Circ_0008925 expression in TGF-β1-stimulated HK2 cells and curcumin treatment. (A) Circ_0008925 expression was detected by qRT-PCR in HK2 cells treated with or without TGF-β1. (B) After RNA was treated with RNase R, qRT-PCR was used to detect circ_0008925 and GAPDH expression. (C) After amplified by random primers and oligo (dT)18 primers, circ_0008925 and GAPDH expression was examined by qRT-PCR. (D) Subcellular localization analysis was used to analyze the distribution of circ_0008925 in the cytoplasm and nuclear of HK2 cells. (E) Circ_0008925 expression was determined by qRT-PCR in HK2 treated with TGF-β1 and curcumin. **p < .01, ***p < .001, ****p < .0001.

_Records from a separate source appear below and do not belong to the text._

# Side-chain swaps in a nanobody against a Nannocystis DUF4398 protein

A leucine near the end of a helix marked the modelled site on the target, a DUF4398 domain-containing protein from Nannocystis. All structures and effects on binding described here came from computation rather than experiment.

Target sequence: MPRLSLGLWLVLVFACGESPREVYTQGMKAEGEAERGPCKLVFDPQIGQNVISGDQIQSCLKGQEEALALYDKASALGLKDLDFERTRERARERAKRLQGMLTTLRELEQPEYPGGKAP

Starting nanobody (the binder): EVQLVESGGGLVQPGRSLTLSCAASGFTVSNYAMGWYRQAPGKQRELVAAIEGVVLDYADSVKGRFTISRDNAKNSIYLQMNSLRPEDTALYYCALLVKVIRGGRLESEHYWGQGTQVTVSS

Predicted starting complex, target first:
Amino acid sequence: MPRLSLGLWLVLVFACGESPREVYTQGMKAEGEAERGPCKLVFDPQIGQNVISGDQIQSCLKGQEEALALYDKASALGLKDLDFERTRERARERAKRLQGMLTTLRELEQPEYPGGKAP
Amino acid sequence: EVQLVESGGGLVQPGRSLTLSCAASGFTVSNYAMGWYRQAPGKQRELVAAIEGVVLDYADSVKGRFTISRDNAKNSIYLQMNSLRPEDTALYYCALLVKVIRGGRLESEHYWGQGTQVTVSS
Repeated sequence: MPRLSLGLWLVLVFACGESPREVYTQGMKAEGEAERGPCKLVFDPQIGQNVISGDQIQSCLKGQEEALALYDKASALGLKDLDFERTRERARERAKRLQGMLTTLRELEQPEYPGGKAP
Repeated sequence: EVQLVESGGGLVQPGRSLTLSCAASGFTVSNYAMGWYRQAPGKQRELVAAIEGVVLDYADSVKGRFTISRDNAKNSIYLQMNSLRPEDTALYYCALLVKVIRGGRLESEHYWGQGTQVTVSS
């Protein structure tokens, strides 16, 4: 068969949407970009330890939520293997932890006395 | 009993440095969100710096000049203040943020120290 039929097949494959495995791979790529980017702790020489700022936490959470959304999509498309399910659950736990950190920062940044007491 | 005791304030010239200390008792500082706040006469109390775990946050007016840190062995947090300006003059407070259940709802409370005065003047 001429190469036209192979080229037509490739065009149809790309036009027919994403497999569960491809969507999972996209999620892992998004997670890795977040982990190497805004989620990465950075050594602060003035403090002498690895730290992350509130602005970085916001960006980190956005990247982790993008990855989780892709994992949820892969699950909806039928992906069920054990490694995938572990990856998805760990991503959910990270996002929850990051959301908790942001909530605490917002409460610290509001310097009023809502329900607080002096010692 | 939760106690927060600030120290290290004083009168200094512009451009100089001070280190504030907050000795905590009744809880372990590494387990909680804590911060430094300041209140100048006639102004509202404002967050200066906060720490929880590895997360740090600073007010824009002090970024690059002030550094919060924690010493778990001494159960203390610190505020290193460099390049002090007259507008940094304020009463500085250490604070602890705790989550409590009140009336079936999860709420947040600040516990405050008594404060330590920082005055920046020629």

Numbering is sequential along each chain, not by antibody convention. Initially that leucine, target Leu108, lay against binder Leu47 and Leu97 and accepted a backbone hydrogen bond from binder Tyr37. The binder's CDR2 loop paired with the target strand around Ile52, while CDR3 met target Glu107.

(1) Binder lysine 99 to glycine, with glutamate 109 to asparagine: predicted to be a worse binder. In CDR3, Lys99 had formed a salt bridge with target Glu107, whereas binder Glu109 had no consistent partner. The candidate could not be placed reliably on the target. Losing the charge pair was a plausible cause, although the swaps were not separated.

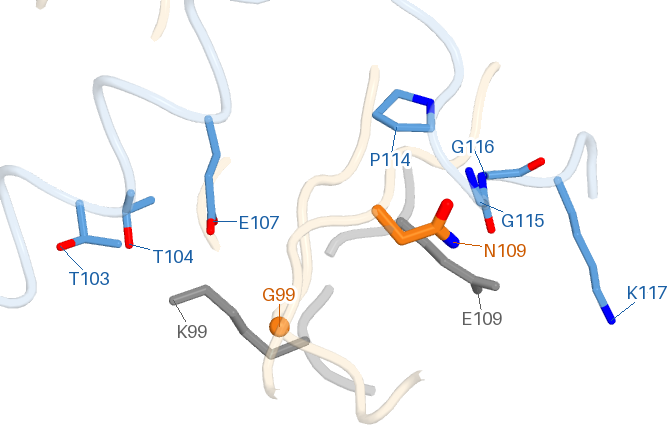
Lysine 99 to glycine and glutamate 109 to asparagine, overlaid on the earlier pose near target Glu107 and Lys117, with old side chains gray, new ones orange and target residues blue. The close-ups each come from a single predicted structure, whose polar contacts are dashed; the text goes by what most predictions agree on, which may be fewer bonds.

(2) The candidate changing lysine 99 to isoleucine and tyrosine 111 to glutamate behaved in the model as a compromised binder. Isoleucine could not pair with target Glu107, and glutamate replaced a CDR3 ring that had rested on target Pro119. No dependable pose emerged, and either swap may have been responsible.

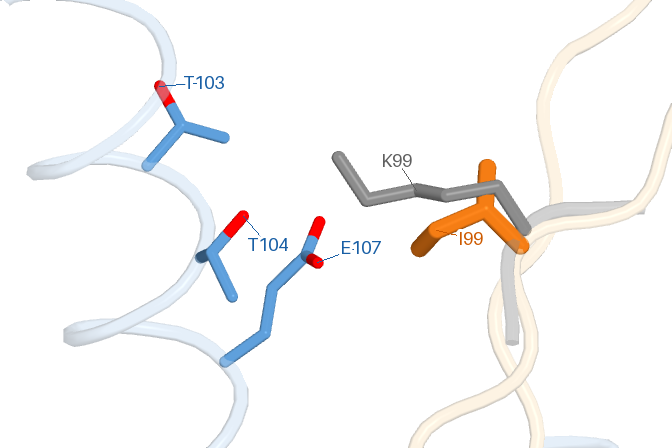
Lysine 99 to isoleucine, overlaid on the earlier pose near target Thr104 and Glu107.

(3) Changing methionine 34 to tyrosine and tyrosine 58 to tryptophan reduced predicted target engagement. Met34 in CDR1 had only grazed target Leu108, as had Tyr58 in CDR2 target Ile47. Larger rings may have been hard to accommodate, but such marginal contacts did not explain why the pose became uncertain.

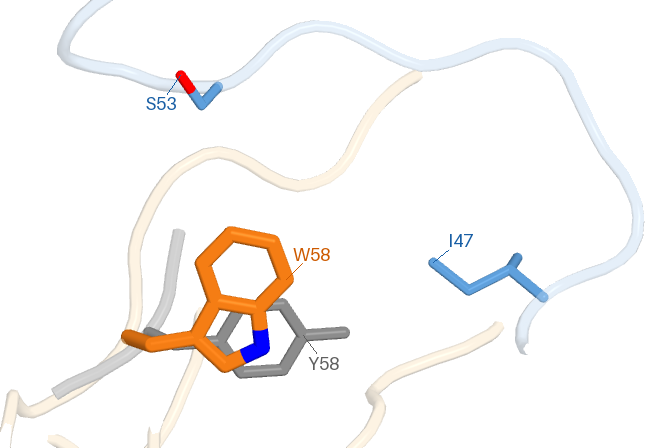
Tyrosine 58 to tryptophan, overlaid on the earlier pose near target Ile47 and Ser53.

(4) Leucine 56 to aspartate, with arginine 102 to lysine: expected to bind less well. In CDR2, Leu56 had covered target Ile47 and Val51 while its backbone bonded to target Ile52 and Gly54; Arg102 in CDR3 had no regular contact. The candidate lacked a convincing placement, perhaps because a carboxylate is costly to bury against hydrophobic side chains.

Circ_0008925 overexpression reversed the inhibition of curcumin on TGF-β1-mediated HK2 cell injury and fibrosis
To confirm whether curcumin regulated renal injury and fibrosis by mediating circ_0008925 expression, HK2 cells were transfected with pCD5 circ_0008925 overexpression vector and then treated with curcumin and TGF-β1. The addition of pCD5 circ_0008925 overexpression vector increased circ_0008925 expression inhibited by curcumin in TGF-β1-induced HK2 cells (Figure 3A). Overexpressed circ_0008925 reversed the increasing effect of curcumin on viability and EdU positive cell rate in TGF-β1-induced HK2 cells (Figure 3B,C). Also, the upregulation of circ_0008925 eliminated the suppressive effect of curcumin on the apoptosis rate, fibrosis markers protein expression, and inflammatory factors concentrations in TGF-β1-induced HK2 cells (Figure 3D–F). The above data revealed that curcumin might suppress renal injury and fibrosis via decreasing circ_0008925 expression.
Figure 3.
Effects of curcumin and circ_0008925 overexpression on TGF-β1-mediated HK2 cell injury and fibrosis. HK2 cells were transfected with pCD5-ciR or pCD5 circ_0008925 overexpression vector, and then treated with curcumin and TGF-β1. (A) Circ_0008925 expression was assessed by qRT-PCR. CCK8 assay (B), EdU assay (C) and flow cytometry (D) were used to determine cell proliferation and apoptosis. (E) Protein expression was measured by WB analysis. (F) ELISA assay was employed to examine the concentrations of IL-6 and TNF-α. *p < .05, **p < .01, ***p < .001, ****p < .0001.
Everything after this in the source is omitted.